- Description of the task -
Repeat, exactly as written, the lines of the records below from the first through the line with "The starting binder is", but none past it.

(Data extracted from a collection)
▽

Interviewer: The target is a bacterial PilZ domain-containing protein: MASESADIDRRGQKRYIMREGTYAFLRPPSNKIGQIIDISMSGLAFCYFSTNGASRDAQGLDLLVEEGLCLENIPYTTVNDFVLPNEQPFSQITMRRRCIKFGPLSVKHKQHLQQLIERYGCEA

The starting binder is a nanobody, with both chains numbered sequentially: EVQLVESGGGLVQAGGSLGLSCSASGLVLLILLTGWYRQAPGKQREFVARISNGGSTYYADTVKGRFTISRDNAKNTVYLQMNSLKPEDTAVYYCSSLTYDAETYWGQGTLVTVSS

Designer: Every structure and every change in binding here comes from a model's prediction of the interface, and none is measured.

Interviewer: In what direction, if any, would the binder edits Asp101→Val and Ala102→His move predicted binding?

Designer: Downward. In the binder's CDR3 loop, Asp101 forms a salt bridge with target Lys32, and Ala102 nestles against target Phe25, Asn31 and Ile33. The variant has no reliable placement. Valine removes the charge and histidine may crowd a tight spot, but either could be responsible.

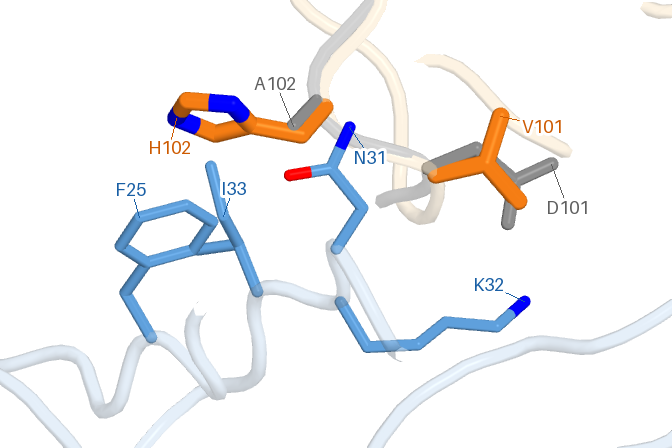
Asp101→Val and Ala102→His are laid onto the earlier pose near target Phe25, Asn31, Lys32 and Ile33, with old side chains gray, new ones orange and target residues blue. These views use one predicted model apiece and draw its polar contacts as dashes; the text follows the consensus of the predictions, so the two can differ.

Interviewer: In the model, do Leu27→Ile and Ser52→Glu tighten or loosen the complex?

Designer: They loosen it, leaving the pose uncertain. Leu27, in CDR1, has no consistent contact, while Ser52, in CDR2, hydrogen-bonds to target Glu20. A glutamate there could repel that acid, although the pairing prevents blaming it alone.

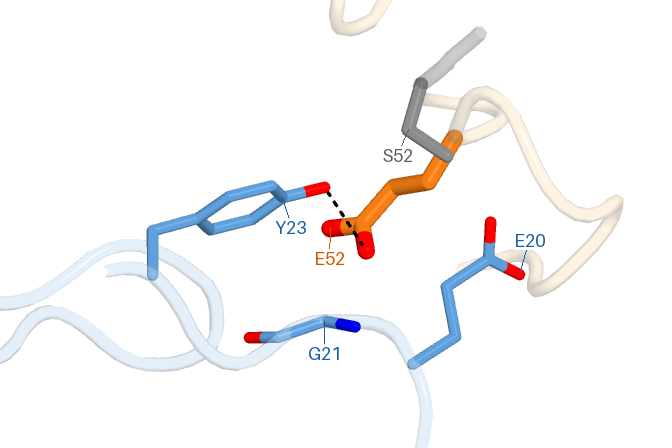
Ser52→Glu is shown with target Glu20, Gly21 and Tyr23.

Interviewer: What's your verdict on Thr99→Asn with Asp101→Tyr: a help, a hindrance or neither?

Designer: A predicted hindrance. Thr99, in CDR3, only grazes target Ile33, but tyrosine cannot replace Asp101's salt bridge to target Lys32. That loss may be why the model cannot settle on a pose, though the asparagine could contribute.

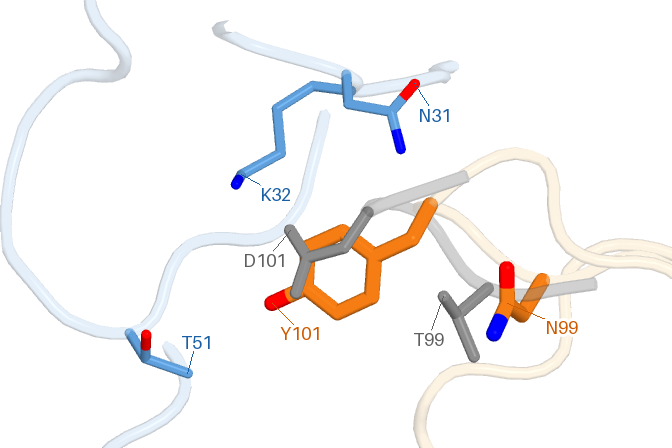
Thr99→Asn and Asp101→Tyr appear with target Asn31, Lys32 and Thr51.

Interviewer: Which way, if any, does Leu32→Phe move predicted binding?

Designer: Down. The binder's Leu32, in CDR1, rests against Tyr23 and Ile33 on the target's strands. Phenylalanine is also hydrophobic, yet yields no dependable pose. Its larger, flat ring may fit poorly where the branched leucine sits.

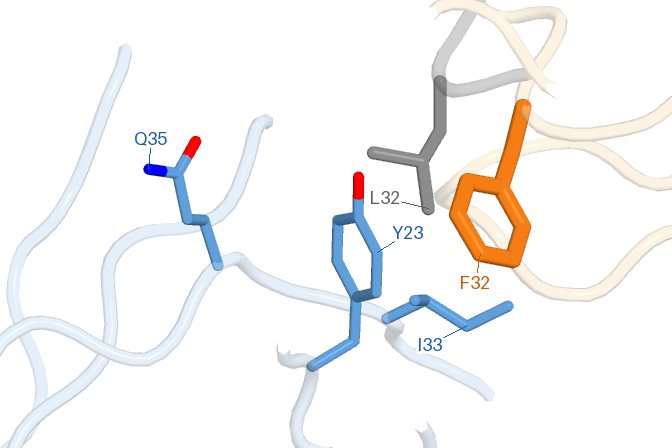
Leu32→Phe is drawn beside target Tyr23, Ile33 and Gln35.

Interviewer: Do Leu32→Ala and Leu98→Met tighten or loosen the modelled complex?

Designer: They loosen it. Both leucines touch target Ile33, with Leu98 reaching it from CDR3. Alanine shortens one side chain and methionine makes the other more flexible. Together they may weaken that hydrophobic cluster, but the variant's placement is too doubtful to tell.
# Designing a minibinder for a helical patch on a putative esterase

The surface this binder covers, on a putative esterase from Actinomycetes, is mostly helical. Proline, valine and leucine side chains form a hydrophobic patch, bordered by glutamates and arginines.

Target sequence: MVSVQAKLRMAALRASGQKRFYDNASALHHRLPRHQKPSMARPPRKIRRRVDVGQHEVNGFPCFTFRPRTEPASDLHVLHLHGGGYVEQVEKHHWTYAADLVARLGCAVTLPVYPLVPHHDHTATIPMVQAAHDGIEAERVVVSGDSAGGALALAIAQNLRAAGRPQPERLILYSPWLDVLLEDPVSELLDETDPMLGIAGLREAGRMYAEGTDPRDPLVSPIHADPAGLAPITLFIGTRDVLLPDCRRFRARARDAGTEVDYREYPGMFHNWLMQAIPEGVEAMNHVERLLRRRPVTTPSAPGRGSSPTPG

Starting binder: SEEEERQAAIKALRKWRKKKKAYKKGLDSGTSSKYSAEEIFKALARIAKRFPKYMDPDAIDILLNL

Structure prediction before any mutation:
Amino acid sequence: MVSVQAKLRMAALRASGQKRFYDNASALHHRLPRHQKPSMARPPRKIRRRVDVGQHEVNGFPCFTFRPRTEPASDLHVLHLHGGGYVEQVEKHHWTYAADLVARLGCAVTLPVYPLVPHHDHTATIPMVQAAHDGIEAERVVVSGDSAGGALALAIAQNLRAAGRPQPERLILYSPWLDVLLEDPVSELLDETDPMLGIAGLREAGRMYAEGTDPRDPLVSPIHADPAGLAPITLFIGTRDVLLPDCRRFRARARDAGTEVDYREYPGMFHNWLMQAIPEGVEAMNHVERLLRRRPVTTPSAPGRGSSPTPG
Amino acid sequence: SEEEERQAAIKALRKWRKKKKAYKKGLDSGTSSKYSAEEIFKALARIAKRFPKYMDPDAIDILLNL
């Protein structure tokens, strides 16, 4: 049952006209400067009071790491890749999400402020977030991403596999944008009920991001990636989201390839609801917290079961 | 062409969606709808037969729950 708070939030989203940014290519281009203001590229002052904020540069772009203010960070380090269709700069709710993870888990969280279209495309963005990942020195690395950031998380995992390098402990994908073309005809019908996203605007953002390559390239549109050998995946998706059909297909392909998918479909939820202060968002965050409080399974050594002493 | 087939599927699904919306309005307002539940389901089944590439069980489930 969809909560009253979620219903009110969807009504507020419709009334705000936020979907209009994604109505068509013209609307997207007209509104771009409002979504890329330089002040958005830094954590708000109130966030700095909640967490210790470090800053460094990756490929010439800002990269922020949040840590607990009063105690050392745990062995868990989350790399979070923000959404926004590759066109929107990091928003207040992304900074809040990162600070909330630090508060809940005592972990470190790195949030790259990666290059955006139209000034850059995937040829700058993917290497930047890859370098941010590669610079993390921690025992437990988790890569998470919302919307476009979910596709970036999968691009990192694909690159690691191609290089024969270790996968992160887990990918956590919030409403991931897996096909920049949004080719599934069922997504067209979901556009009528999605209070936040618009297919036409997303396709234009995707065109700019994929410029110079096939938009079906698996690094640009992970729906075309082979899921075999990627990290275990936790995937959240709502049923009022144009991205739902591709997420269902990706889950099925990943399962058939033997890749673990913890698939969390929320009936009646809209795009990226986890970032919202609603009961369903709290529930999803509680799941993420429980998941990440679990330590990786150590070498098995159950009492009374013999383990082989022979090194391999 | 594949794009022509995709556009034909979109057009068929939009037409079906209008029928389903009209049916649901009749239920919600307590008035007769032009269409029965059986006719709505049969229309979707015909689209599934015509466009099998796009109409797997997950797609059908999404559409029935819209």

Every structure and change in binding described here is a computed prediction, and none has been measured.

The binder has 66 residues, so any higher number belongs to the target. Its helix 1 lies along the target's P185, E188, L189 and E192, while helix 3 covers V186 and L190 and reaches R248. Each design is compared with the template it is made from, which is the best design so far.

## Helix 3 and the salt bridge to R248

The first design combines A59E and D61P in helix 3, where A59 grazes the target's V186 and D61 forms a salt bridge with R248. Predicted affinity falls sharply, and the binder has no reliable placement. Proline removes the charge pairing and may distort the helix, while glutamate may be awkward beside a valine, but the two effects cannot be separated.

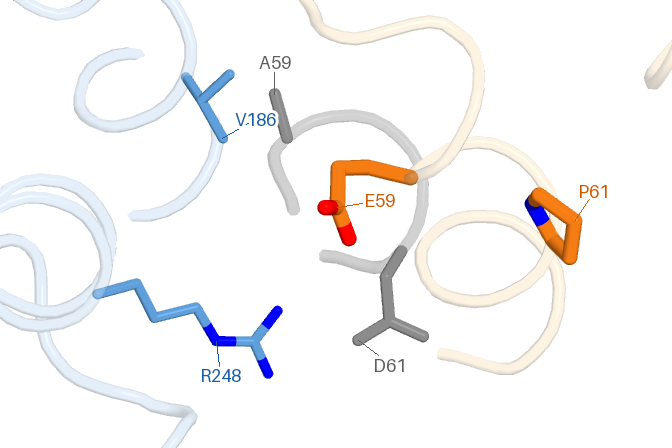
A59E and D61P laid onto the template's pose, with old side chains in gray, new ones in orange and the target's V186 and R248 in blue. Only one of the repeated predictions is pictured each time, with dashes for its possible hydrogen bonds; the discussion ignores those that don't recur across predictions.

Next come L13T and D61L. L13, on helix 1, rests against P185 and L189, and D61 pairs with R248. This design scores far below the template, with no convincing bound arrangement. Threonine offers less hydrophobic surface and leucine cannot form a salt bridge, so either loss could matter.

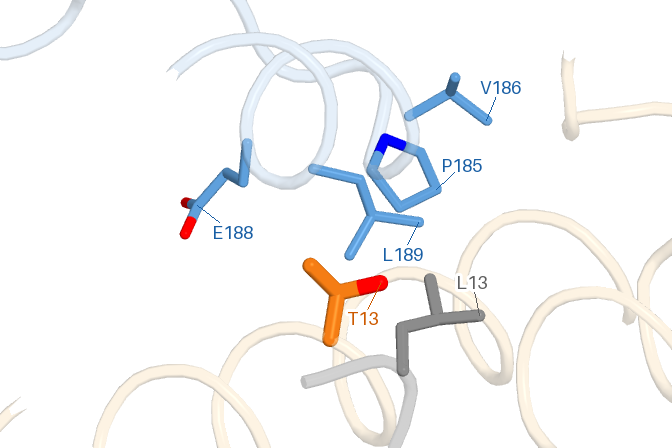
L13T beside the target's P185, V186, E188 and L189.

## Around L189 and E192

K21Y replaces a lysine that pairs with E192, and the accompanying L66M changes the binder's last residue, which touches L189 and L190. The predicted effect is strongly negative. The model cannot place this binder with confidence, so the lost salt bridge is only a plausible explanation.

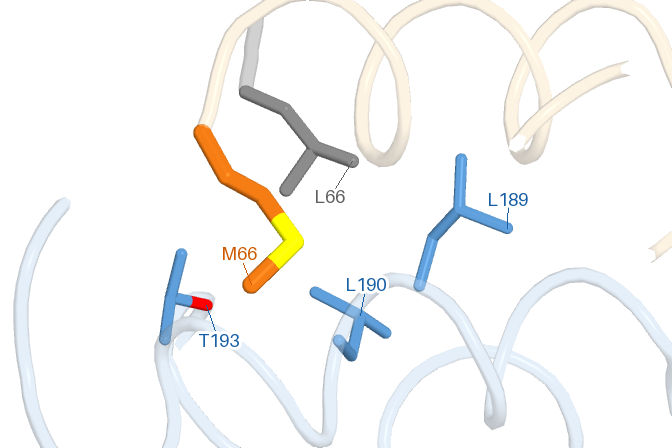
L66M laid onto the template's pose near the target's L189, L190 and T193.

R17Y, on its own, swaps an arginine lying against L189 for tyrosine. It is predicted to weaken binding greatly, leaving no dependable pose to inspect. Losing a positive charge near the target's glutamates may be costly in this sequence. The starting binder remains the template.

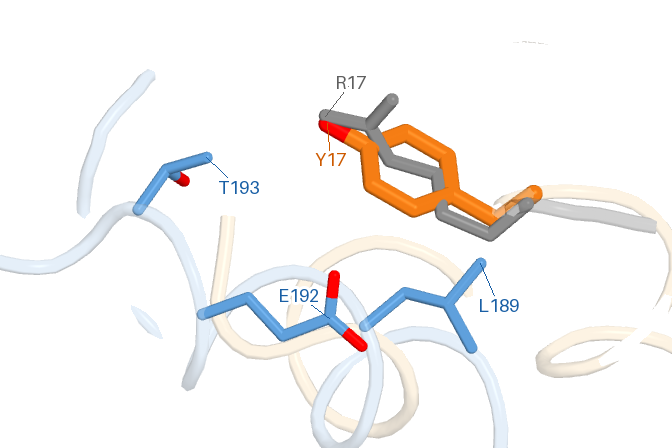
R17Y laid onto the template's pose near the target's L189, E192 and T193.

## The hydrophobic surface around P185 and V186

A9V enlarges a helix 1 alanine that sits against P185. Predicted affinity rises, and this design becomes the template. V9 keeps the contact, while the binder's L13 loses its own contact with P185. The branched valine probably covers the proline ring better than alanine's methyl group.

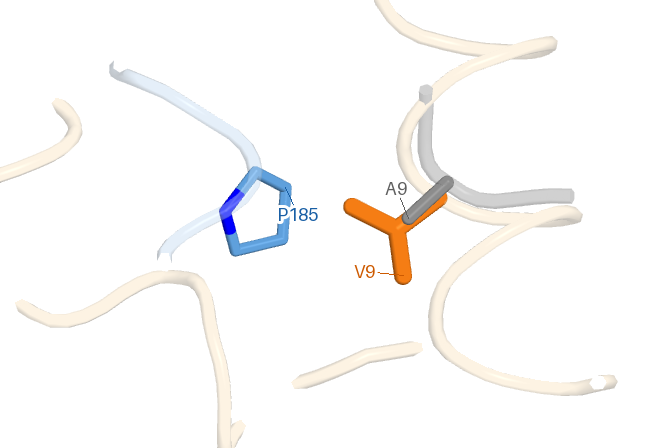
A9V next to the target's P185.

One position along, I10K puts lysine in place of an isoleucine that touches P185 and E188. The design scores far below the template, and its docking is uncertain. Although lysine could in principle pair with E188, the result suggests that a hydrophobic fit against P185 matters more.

△

- Task solution -
Interviewer: The target is a bacterial PilZ domain-containing protein: MASESADIDRRGQKRYIMREGTYAFLRPPSNKIGQIIDISMSGLAFCYFSTNGASRDAQGLDLLVEEGLCLENIPYTTVNDFVLPNEQPFSQITMRRRCIKFGPLSVKHKQHLQQLIERYGCEA

The starting binder is a nanobody, with both chains numbered sequentially: EVQLVESGGGLVQAGGSLGLSCSASGLVLLILLTGWYRQAPGKQREFVARISNGGSTYYADTVKGRFTISRDNAKNTVYLQMNSLKPEDTAVYYCSSLTYDAETYWGQGTLVTVSS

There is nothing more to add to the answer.